We had the opportunity to interview the talented Sally Rawhey about her creative process and body of work.

Congratulations on publishing your books There and The Unspoken Voices What inspired you to write these books?

I would like to thank Train River Publishing for choosing me for this interview on your esteemed website, I was also one of the fortunate poets who joined your Spring Anthology and I am very proud of that. Well, my first book came after a turning point in my life, after a realization that one is created for a purpose and if it is poetry writing that fills the heart with a sense of living and meaning, then my journey was chosen for that. Greatly moved and inspired by the book, The Forty Rules Of Love, by Elif Shafak, and her magnificent story of Rumi ( the great Sufi Poet) and Shams the Dervish , I felt a strong need to write about the essence of love and its many magical forms, hence my first book, The Unspoken Voices. A couple of years later, THERE was published by the same British Publishing house that found in it a continuation to this elevated state of the heart that is made by love. Only this time, THERE, is a collection of poems that takes you to that very spot where everything meaningful in life happens. THERE, where people fall in love. THERE where hatred is rooted.. THERE, where God grants happiness.

Can you describe your creative process?

I never really had a pattern, I’ve been writing since I was a kid, the sound of rhyming words that come with coated sincere emotions increases the beats of my heart, and fills me with euphoric sensations that morph into poems. But I love the game of words, putting scattered letters together and creating meaning is like doing magic. The thrill of experimenting with different types and structures of poetry is almost an addiction. But most of all, creativity in my case is an attempt to release my soul, allow it to take control of my being and letting it dictate and I write obediently.

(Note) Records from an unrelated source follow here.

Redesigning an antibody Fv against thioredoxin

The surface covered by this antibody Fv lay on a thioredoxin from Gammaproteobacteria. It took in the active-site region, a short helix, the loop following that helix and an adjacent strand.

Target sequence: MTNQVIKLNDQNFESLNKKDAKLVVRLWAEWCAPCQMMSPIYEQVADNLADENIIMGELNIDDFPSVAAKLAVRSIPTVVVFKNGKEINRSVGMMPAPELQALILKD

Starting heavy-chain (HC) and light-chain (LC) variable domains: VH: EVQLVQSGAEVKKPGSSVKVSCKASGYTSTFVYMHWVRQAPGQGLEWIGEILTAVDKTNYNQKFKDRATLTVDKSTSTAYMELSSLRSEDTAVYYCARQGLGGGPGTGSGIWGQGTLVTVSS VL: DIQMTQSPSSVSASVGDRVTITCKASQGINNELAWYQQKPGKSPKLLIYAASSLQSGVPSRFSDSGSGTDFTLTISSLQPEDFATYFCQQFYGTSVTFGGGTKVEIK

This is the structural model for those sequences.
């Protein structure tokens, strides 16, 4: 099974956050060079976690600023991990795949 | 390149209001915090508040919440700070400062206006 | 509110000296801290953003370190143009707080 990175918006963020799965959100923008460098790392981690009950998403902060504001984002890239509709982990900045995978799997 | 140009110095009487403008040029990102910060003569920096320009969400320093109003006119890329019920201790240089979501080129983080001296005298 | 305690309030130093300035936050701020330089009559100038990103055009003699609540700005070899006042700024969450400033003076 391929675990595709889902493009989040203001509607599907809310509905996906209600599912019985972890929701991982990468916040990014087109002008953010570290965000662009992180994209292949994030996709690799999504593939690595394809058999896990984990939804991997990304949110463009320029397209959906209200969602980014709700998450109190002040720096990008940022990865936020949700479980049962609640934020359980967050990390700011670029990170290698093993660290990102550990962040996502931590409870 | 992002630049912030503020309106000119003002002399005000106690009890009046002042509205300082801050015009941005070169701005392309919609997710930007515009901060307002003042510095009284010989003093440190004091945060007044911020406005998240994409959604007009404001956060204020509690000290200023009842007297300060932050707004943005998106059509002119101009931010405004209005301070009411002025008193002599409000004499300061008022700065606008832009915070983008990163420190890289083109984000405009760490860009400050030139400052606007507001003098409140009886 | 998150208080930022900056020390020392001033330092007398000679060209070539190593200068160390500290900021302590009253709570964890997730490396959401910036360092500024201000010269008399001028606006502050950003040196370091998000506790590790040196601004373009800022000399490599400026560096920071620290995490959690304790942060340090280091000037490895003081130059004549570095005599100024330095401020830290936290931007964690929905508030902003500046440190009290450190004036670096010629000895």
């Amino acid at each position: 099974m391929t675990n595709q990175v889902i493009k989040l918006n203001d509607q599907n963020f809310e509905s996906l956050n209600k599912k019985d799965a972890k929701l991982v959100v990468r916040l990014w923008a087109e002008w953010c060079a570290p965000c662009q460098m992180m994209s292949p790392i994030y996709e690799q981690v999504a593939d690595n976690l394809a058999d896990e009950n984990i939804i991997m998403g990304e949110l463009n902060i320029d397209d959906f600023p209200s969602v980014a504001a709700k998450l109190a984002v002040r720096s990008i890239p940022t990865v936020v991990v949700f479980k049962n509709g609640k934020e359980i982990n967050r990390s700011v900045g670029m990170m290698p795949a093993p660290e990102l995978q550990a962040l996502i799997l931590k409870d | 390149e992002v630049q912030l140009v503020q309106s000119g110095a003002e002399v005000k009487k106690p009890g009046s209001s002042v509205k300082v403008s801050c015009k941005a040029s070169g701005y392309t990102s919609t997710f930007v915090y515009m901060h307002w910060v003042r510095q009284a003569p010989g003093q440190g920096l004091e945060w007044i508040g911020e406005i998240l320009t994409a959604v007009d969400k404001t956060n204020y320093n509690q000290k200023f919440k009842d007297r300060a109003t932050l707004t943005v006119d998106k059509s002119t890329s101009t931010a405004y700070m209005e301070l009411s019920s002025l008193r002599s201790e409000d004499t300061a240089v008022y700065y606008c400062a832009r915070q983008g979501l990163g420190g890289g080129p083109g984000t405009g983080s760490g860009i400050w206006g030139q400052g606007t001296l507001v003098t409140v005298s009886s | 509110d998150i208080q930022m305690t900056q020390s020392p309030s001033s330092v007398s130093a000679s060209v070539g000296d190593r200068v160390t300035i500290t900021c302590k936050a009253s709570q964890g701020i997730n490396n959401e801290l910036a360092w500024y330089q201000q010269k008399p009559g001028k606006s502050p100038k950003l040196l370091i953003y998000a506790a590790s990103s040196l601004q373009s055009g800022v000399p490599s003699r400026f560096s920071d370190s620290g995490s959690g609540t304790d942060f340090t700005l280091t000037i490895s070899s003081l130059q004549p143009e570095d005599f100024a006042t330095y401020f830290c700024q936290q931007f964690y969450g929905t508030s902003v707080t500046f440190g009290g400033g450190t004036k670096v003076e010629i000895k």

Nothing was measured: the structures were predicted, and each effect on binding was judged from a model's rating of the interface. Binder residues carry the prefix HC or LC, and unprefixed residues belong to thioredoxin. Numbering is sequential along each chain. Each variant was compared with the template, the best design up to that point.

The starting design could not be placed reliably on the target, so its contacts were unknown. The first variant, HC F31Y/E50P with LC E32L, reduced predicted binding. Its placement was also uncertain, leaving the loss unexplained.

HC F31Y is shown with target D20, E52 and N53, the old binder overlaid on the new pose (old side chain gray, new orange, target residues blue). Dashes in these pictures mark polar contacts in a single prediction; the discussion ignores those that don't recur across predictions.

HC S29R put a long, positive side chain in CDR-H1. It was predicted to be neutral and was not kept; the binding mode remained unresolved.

What does your workspace look like?

My workspace is a rock by the sea, or the brown, rough surface of a trunk of a tree, or perhaps a street corner as I stop when the words flow without permission on to me. My workspace is any space where my heart is free to express what is me.

What is your motivation for writing?

I want to reach more people, let them see the connection between their heart and soul. To see how truth is beauty and pureness is freedom. I want to realize my existence in the lives of others, I want to shed light on the magnificence of all what God created and it all exists in the word “love”.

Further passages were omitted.